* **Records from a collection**
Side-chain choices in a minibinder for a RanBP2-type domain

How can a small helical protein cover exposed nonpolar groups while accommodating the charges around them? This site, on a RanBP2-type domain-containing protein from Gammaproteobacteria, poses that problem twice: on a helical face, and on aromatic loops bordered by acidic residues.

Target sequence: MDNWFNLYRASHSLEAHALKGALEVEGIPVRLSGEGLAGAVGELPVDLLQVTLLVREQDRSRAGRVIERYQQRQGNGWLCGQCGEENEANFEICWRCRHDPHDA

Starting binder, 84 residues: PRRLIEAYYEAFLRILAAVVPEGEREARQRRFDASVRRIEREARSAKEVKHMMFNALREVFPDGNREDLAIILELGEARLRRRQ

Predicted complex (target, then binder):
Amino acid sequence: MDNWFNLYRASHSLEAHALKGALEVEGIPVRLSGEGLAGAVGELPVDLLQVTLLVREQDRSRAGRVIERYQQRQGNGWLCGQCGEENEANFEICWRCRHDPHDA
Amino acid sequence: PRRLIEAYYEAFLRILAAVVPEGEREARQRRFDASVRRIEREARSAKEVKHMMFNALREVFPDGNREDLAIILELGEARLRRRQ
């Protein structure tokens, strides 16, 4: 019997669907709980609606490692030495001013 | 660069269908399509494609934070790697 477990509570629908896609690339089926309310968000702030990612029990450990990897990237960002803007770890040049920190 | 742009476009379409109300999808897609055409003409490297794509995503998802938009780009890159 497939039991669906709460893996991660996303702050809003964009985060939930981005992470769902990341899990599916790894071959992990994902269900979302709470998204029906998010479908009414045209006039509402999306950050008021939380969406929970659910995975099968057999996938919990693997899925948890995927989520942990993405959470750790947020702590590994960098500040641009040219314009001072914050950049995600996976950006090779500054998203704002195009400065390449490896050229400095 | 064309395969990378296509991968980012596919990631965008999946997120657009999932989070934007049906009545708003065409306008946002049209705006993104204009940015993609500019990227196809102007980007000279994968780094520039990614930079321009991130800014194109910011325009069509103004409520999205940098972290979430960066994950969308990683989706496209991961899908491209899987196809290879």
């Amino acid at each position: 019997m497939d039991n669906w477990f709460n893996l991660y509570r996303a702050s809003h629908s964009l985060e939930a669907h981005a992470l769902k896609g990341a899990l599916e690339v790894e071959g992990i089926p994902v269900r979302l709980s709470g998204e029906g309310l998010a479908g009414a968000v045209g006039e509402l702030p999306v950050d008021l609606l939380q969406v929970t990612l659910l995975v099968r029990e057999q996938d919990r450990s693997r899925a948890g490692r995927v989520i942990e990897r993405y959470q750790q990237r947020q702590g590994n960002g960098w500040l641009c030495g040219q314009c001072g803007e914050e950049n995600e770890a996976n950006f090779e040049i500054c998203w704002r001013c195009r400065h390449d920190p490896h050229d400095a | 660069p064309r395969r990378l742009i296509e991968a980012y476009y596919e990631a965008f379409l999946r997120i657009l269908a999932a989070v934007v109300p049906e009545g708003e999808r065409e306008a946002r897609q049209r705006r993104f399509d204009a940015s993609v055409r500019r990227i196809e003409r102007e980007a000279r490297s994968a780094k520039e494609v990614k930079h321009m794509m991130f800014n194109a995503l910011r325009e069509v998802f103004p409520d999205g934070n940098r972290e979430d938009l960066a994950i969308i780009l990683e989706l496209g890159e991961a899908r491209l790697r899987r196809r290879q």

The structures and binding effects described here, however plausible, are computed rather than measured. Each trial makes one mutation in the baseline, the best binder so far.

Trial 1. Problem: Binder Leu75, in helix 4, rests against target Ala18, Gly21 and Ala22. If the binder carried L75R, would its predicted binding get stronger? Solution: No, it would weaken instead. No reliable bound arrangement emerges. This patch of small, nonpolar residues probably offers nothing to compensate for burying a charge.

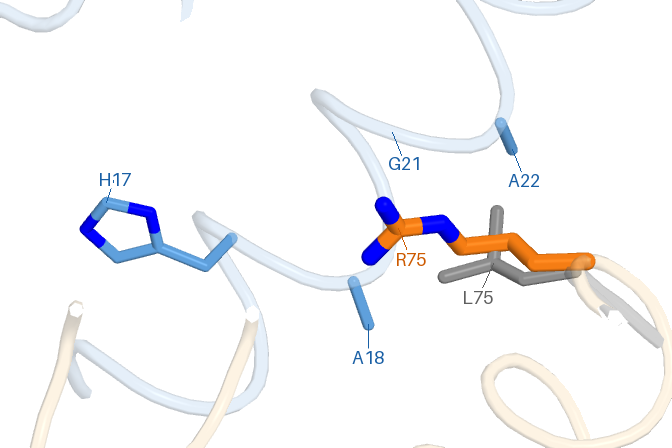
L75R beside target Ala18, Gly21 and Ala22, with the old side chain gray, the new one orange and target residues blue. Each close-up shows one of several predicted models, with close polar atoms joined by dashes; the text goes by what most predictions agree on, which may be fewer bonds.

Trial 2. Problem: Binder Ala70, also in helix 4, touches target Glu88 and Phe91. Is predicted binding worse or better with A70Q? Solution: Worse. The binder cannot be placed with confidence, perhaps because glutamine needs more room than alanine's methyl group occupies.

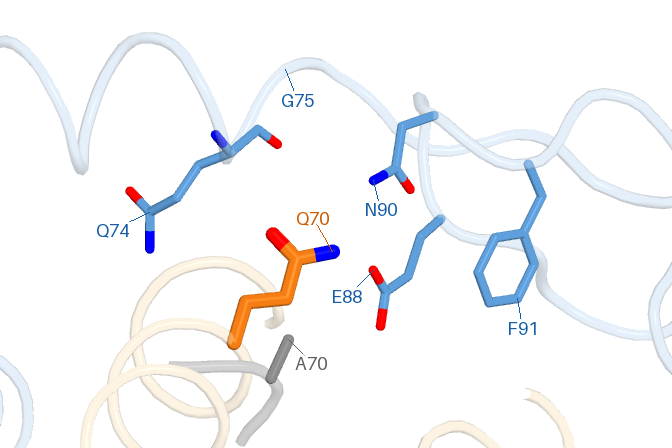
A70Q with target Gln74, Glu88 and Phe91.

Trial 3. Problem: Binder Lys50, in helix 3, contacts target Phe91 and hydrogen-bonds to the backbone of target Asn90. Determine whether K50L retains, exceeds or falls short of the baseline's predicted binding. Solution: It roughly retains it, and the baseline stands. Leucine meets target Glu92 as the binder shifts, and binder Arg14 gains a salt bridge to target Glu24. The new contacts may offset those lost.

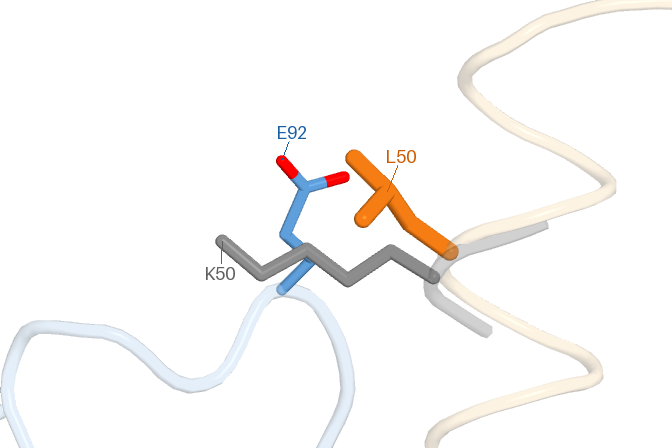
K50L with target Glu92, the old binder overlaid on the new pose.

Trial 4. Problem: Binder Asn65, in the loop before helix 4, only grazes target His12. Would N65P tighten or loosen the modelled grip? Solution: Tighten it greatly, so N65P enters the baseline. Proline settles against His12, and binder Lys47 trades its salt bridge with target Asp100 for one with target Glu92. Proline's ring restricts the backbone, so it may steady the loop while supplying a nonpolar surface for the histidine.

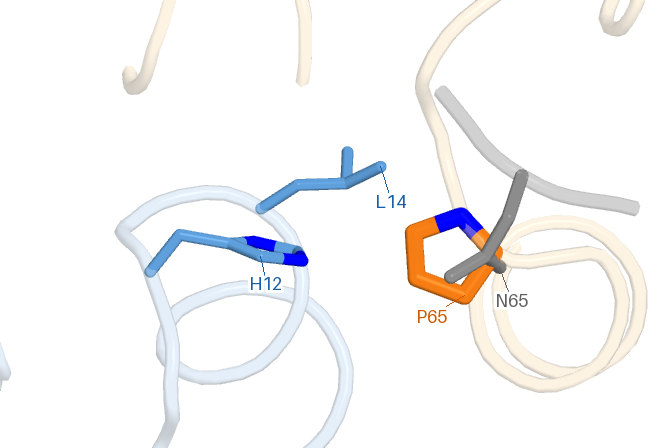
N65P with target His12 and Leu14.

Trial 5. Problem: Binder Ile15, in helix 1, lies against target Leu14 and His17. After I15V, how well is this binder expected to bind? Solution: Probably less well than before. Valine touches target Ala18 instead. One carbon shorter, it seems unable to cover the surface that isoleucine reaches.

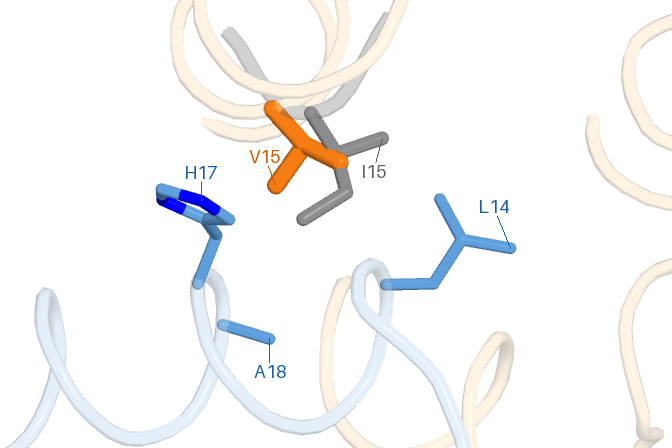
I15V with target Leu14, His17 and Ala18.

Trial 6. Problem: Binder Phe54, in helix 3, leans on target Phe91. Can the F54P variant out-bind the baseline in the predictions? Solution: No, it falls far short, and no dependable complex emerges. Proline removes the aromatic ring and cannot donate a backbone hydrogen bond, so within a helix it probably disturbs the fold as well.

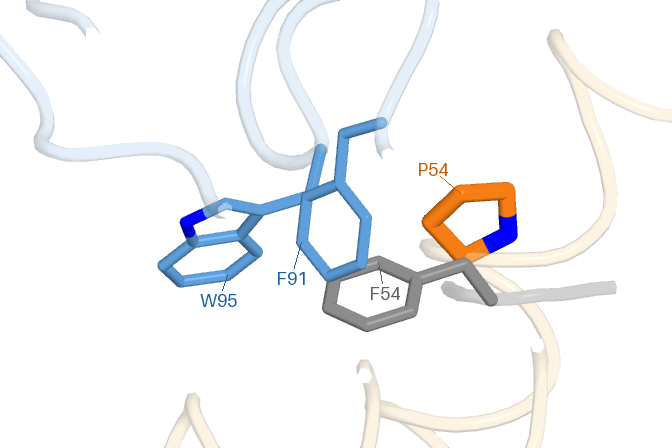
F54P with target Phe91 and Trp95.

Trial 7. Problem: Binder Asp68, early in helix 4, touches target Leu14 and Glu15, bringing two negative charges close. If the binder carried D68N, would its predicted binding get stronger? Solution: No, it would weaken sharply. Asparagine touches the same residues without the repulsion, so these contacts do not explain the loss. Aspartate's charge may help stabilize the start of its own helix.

* **What this task involves**
Leaving out the pictures, output each line above exactly as it is.

* **Task solution**
Side-chain choices in a minibinder for a RanBP2-type domain

How can a small helical protein cover exposed nonpolar groups while accommodating the charges around them? This site, on a RanBP2-type domain-containing protein from Gammaproteobacteria, poses that problem twice: on a helical face, and on aromatic loops bordered by acidic residues.

Target sequence: MDNWFNLYRASHSLEAHALKGALEVEGIPVRLSGEGLAGAVGELPVDLLQVTLLVREQDRSRAGRVIERYQQRQGNGWLCGQCGEENEANFEICWRCRHDPHDA

Starting binder, 84 residues: PRRLIEAYYEAFLRILAAVVPEGEREARQRRFDASVRRIEREARSAKEVKHMMFNALREVFPDGNREDLAIILELGEARLRRRQ

Predicted complex (target, then binder):
Amino acid sequence: MDNWFNLYRASHSLEAHALKGALEVEGIPVRLSGEGLAGAVGELPVDLLQVTLLVREQDRSRAGRVIERYQQRQGNGWLCGQCGEENEANFEICWRCRHDPHDA
Amino acid sequence: PRRLIEAYYEAFLRILAAVVPEGEREARQRRFDASVRRIEREARSAKEVKHMMFNALREVFPDGNREDLAIILELGEARLRRRQ
């Protein structure tokens, strides 16, 4: 019997669907709980609606490692030495001013 | 660069269908399509494609934070790697 477990509570629908896609690339089926309310968000702030990612029990450990990897990237960002803007770890040049920190 | 742009476009379409109300999808897609055409003409490297794509995503998802938009780009890159 497939039991669906709460893996991660996303702050809003964009985060939930981005992470769902990341899990599916790894071959992990994902269900979302709470998204029906998010479908009414045209006039509402999306950050008021939380969406929970659910995975099968057999996938919990693997899925948890995927989520942990993405959470750790947020702590590994960098500040641009040219314009001072914050950049995600996976950006090779500054998203704002195009400065390449490896050229400095 | 064309395969990378296509991968980012596919990631965008999946997120657009999932989070934007049906009545708003065409306008946002049209705006993104204009940015993609500019990227196809102007980007000279994968780094520039990614930079321009991130800014194109910011325009069509103004409520999205940098972290979430960066994950969308990683989706496209991961899908491209899987196809290879």
């Amino acid at each position: 019997m497939d039991n669906w477990f709460n893996l991660y509570r996303a702050s809003h629908s964009l985060e939930a669907h981005a992470l769902k896609g990341a899990l599916e690339v790894e071959g992990i089926p994902v269900r979302l709980s709470g998204e029906g309310l998010a479908g009414a968000v045209g006039e509402l702030p999306v950050d008021l609606l939380q969406v929970t990612l659910l995975v099968r029990e057999q996938d919990r450990s693997r899925a948890g490692r995927v989520i942990e990897r993405y959470q750790q990237r947020q702590g590994n960002g960098w500040l641009c030495g040219q314009c001072g803007e914050e950049n995600e770890a996976n950006f090779e040049i500054c998203w704002r001013c195009r400065h390449d920190p490896h050229d400095a | 660069p064309r395969r990378l742009i296509e991968a980012y476009y596919e990631a965008f379409l999946r997120i657009l269908a999932a989070v934007v109300p049906e009545g708003e999808r065409e306008a946002r897609q049209r705006r993104f399509d204009a940015s993609v055409r500019r990227i196809e003409r102007e980007a000279r490297s994968a780094k520039e494609v990614k930079h321009m794509m991130f800014n194109a995503l910011r325009e069509v998802f103004p409520d999205g934070n940098r972290e979430d938009l960066a994950i969308i780009l990683e989706l496209g890159e991961a899908r491209l790697r899987r196809r290879q």

The structures and binding effects described here, however plausible, are computed rather than measured. Each trial makes one mutation in the baseline, the best binder so far.

Trial 1. Problem: Binder Leu75, in helix 4, rests against target Ala18, Gly21 and Ala22. If the binder carried L75R, would its predicted binding get stronger? Solution: No, it would weaken instead. No reliable bound arrangement emerges. This patch of small, nonpolar residues probably offers nothing to compensate for burying a charge.

L75R beside target Ala18, Gly21 and Ala22, with the old side chain gray, the new one orange and target residues blue. Each close-up shows one of several predicted models, with close polar atoms joined by dashes; the text goes by what most predictions agree on, which may be fewer bonds.

Trial 2. Problem: Binder Ala70, also in helix 4, touches target Glu88 and Phe91. Is predicted binding worse or better with A70Q? Solution: Worse. The binder cannot be placed with confidence, perhaps because glutamine needs more room than alanine's methyl group occupies.

A70Q with target Gln74, Glu88 and Phe91.

Trial 3. Problem: Binder Lys50, in helix 3, contacts target Phe91 and hydrogen-bonds to the backbone of target Asn90. Determine whether K50L retains, exceeds or falls short of the baseline's predicted binding. Solution: It roughly retains it, and the baseline stands. Leucine meets target Glu92 as the binder shifts, and binder Arg14 gains a salt bridge to target Glu24. The new contacts may offset those lost.

K50L with target Glu92, the old binder overlaid on the new pose.

Trial 4. Problem: Binder Asn65, in the loop before helix 4, only grazes target His12. Would N65P tighten or loosen the modelled grip? Solution: Tighten it greatly, so N65P enters the baseline. Proline settles against His12, and binder Lys47 trades its salt bridge with target Asp100 for one with target Glu92. Proline's ring restricts the backbone, so it may steady the loop while supplying a nonpolar surface for the histidine.

N65P with target His12 and Leu14.

Trial 5. Problem: Binder Ile15, in helix 1, lies against target Leu14 and His17. After I15V, how well is this binder expected to bind? Solution: Probably less well than before. Valine touches target Ala18 instead. One carbon shorter, it seems unable to cover the surface that isoleucine reaches.

I15V with target Leu14, His17 and Ala18.

Trial 6. Problem: Binder Phe54, in helix 3, leans on target Phe91. Can the F54P variant out-bind the baseline in the predictions? Solution: No, it falls far short, and no dependable complex emerges. Proline removes the aromatic ring and cannot donate a backbone hydrogen bond, so within a helix it probably disturbs the fold as well.

F54P with target Phe91 and Trp95.

Trial 7. Problem: Binder Asp68, early in helix 4, touches target Leu14 and Glu15, bringing two negative charges close. If the binder carried D68N, would its predicted binding get stronger? Solution: No, it would weaken sharply. Asparagine touches the same residues without the repulsion, so these contacts do not explain the loss. Aspartate's charge may help stabilize the start of its own helix.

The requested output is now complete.